▸ REQUIRED ACTION
Going through the entries below, count each line that holds "patch" and give only the total.

::: DATA SHOWN :::

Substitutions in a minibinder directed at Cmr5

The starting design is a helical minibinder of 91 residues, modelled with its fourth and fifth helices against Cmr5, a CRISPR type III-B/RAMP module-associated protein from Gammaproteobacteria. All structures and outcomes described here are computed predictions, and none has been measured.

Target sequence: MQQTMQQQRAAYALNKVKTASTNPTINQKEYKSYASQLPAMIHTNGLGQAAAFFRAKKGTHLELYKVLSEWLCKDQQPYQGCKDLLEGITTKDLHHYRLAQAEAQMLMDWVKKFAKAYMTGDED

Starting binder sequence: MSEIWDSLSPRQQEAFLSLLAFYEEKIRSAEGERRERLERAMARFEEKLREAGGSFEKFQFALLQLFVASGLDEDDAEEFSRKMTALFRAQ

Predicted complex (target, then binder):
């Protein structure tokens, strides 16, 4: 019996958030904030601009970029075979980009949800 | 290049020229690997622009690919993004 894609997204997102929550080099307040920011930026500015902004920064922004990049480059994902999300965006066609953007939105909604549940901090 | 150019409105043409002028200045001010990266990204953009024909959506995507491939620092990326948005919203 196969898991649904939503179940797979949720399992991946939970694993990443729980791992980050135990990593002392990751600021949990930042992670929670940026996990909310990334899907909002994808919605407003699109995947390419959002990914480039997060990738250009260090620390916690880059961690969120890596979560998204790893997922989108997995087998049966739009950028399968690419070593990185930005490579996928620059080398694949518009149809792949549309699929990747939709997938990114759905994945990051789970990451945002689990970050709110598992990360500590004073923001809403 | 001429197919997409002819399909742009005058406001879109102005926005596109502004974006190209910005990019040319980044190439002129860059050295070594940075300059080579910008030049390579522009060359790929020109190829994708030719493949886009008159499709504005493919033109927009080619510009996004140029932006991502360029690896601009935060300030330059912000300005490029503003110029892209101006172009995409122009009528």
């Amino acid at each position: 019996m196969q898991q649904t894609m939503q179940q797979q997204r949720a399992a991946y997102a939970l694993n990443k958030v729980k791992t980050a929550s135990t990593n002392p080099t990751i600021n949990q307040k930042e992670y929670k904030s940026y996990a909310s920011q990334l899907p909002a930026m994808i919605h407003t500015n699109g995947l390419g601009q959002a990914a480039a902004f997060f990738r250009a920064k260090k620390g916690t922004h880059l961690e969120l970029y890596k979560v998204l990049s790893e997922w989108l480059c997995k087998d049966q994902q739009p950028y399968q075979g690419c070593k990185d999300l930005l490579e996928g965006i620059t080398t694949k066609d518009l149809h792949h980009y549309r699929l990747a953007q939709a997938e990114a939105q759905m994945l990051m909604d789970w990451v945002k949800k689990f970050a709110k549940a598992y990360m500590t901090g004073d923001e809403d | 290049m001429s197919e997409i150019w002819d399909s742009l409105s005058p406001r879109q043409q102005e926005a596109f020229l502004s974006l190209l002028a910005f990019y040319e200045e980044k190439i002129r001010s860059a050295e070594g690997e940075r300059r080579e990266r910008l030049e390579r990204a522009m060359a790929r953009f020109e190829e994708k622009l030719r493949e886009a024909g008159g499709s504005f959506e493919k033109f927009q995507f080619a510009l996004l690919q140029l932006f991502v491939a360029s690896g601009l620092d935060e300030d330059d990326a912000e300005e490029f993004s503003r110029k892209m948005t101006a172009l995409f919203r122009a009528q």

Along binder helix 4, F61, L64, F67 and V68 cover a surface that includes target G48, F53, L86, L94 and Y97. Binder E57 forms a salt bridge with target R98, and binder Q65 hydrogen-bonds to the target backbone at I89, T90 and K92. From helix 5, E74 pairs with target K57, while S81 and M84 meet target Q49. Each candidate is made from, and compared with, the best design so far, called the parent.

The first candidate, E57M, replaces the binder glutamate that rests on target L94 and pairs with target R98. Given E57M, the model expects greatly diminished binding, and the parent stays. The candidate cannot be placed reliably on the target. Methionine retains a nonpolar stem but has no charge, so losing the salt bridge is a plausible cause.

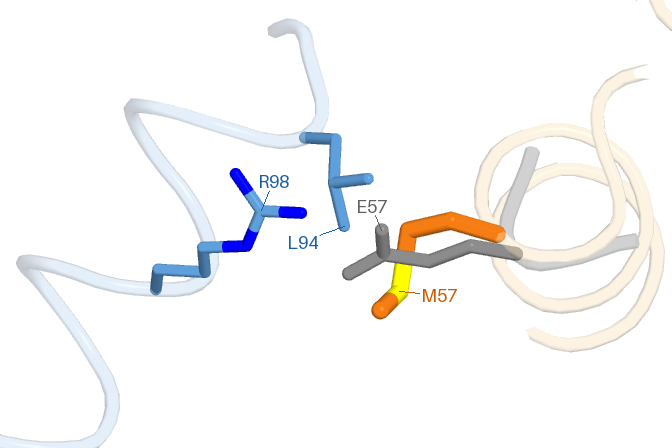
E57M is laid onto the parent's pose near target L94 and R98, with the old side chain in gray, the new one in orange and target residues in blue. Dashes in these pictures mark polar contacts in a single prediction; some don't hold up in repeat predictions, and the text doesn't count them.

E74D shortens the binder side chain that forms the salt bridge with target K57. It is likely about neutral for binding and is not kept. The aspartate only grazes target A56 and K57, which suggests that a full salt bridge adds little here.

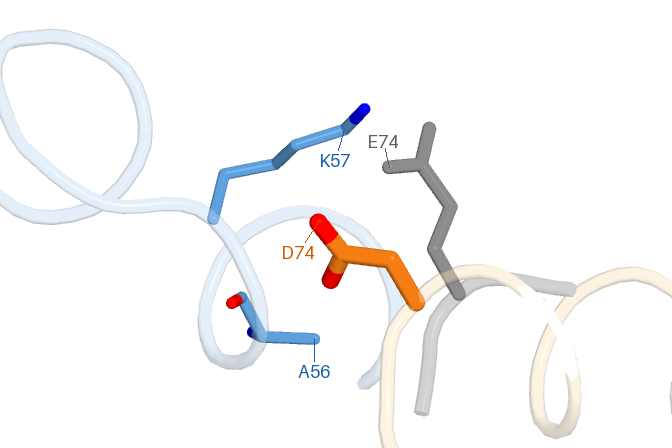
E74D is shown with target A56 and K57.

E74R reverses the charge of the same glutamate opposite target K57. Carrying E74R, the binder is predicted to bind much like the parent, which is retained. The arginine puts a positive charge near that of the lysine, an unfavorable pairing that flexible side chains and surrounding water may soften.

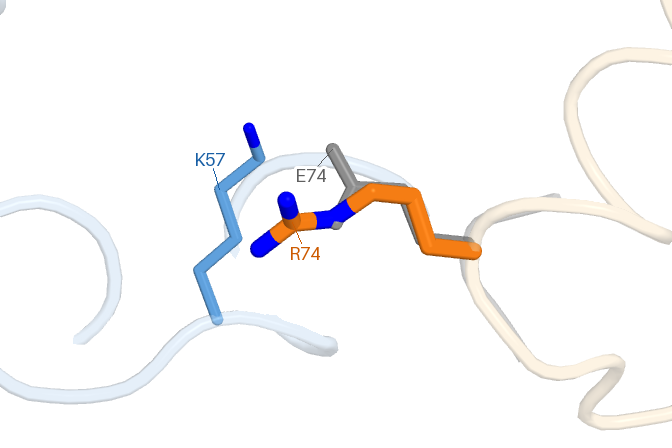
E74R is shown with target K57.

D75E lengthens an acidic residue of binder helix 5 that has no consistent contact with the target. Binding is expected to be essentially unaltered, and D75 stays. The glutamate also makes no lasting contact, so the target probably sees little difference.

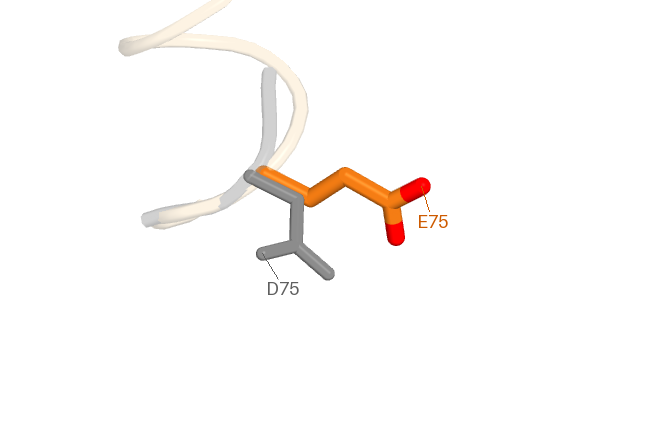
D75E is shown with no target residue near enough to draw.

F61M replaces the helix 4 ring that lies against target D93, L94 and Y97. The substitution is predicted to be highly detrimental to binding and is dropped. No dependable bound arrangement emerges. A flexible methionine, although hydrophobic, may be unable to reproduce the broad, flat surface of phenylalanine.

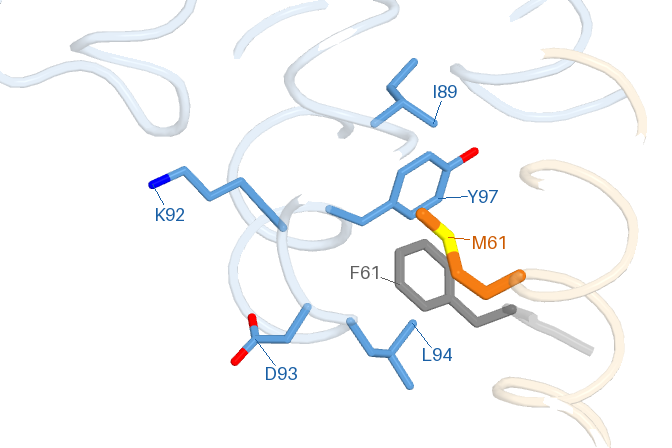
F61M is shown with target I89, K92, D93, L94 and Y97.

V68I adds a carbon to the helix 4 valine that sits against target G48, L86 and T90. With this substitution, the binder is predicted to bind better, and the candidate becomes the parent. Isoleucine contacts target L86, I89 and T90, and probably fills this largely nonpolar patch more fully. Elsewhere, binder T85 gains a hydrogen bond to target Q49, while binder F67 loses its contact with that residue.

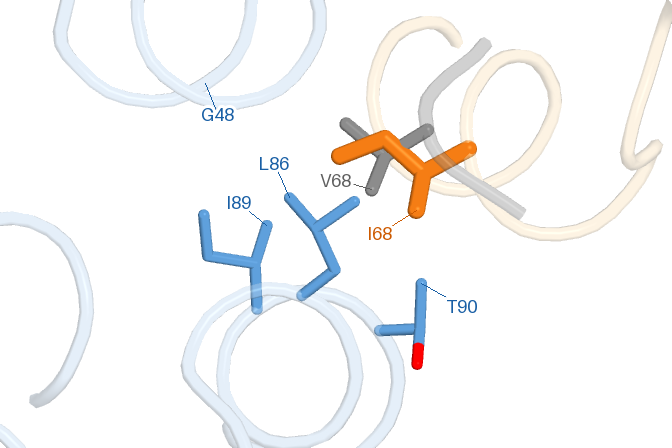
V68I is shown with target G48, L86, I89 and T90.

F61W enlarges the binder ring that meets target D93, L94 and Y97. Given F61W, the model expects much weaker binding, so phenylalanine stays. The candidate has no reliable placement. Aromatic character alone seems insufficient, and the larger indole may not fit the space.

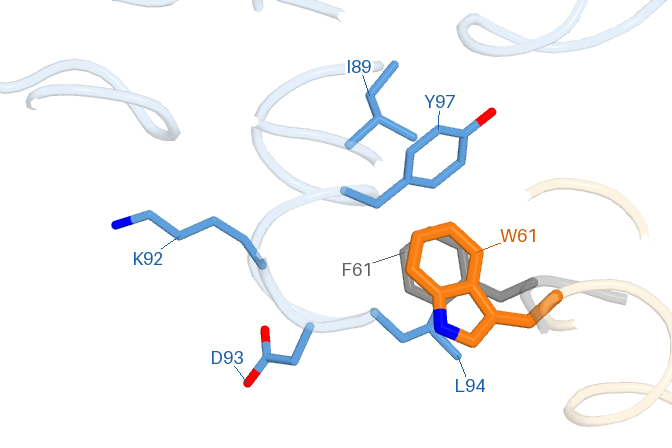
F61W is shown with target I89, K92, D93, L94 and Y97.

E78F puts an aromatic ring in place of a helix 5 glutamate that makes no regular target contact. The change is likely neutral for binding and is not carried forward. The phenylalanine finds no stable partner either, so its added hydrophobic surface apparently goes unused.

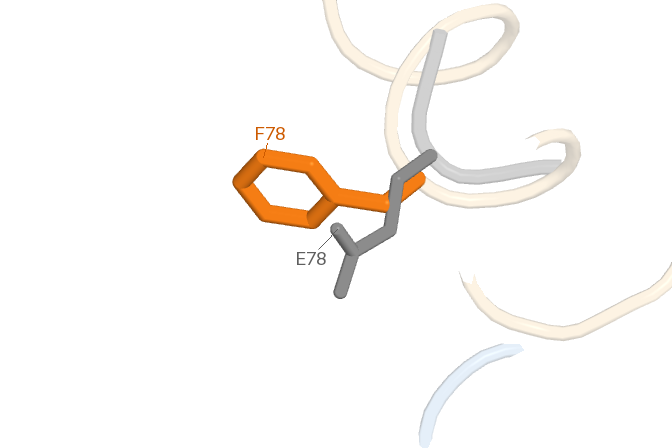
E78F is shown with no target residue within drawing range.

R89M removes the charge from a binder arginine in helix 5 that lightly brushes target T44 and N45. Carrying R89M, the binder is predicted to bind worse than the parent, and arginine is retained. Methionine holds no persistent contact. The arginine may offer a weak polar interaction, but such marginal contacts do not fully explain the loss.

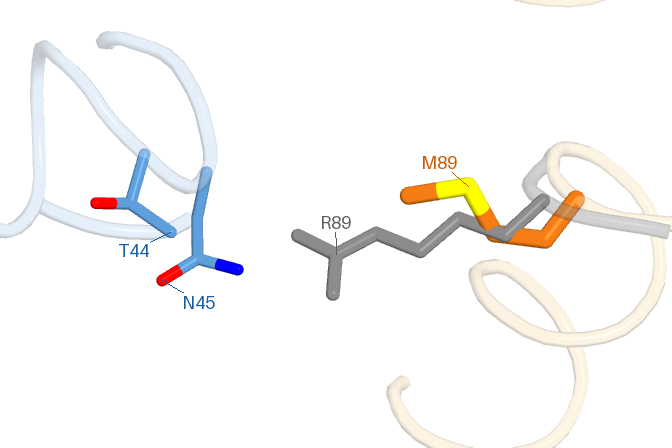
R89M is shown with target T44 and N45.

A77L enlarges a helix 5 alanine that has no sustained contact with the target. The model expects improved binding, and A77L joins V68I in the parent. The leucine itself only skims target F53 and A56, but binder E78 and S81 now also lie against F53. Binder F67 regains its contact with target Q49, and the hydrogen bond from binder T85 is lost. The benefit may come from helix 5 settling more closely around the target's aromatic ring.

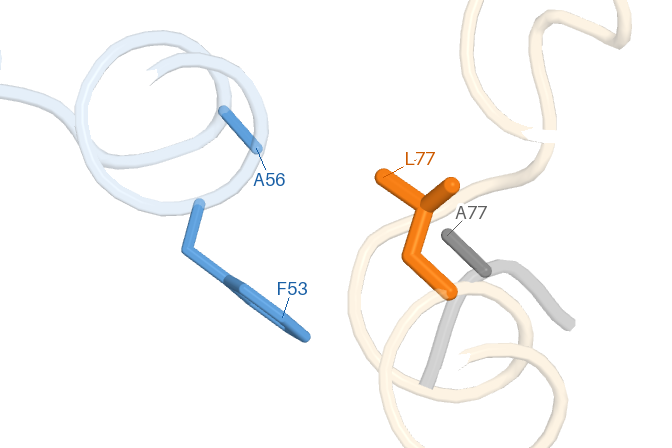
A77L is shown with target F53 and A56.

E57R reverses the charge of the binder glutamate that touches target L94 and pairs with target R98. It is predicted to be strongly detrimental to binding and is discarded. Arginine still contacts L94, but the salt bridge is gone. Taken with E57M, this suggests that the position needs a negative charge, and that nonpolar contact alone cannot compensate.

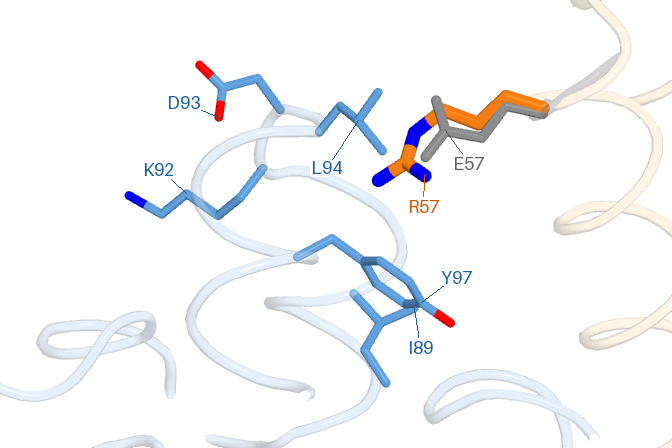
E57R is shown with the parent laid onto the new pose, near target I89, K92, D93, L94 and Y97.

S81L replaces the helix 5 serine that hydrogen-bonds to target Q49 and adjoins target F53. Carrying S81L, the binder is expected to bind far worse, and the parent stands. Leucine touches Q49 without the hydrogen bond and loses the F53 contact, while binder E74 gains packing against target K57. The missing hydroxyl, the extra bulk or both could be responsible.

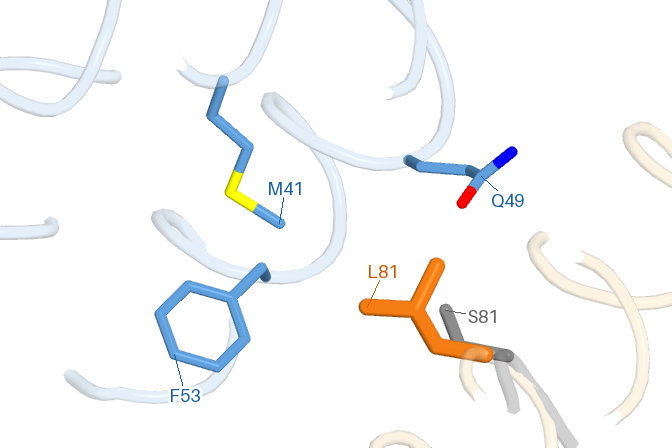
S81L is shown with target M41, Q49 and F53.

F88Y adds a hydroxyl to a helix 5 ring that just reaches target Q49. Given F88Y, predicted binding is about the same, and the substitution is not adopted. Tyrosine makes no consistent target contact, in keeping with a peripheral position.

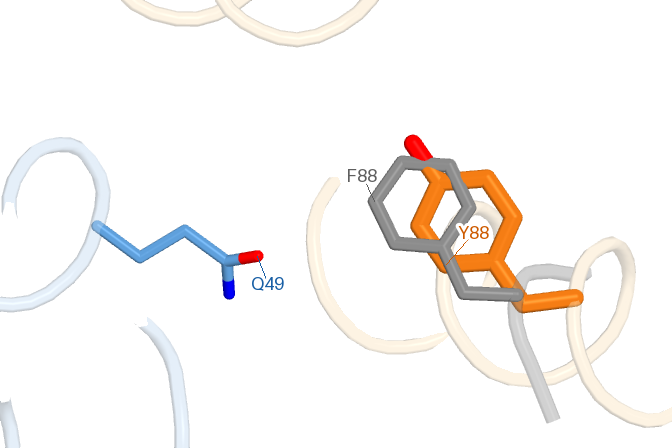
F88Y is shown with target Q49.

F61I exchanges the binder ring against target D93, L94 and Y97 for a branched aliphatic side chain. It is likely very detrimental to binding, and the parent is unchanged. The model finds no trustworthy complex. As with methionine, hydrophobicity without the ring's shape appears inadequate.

:::
::: DATA SHOWN :::

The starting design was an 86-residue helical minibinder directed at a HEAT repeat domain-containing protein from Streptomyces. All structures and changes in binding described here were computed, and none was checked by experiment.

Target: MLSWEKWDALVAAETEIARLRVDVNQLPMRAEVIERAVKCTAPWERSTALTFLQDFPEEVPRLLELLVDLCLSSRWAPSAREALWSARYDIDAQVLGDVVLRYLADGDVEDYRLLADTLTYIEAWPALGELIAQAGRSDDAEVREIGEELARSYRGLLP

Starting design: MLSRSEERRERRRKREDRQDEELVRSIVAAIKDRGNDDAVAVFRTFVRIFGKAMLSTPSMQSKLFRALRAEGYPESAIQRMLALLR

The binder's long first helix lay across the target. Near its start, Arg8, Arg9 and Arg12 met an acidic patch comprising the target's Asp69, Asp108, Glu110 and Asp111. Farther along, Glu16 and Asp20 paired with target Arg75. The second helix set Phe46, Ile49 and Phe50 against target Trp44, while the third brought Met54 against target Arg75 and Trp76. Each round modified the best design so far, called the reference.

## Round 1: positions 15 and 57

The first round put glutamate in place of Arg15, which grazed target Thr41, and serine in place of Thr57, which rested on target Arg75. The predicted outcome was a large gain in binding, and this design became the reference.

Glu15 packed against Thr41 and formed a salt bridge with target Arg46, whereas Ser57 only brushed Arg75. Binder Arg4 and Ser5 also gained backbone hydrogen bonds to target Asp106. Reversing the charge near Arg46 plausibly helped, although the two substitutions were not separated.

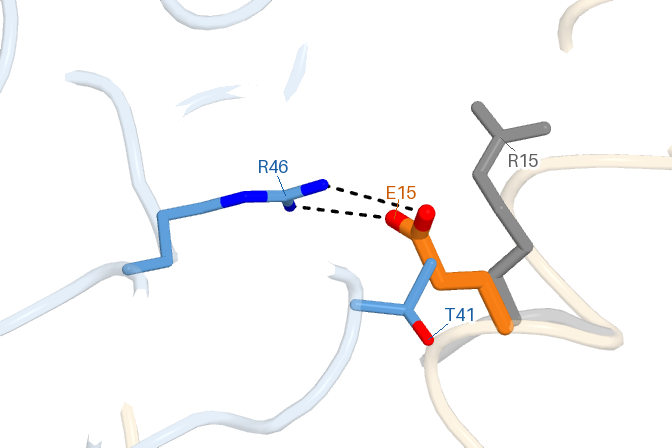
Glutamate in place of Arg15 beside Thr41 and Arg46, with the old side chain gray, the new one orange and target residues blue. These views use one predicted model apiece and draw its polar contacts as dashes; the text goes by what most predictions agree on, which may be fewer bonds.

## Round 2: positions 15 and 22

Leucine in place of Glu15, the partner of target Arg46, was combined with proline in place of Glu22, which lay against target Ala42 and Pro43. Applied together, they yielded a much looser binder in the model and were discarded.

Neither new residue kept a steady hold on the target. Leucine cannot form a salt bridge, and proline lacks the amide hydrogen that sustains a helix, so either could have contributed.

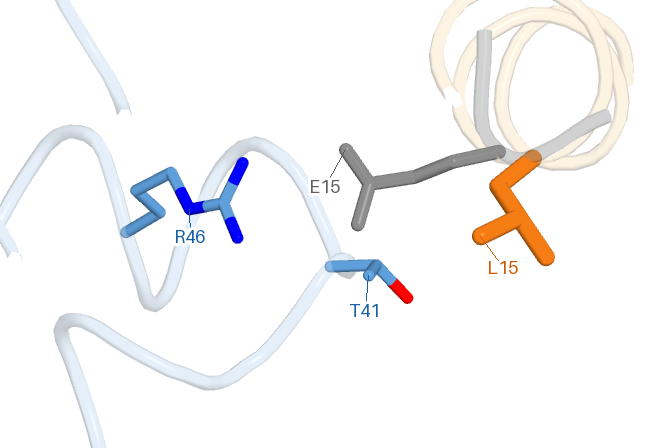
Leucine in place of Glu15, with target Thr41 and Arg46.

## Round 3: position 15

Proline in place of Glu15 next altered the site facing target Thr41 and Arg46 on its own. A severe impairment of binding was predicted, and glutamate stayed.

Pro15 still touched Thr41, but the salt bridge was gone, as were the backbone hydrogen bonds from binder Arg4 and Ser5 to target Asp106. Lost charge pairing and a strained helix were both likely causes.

:::

▸ RESULT
2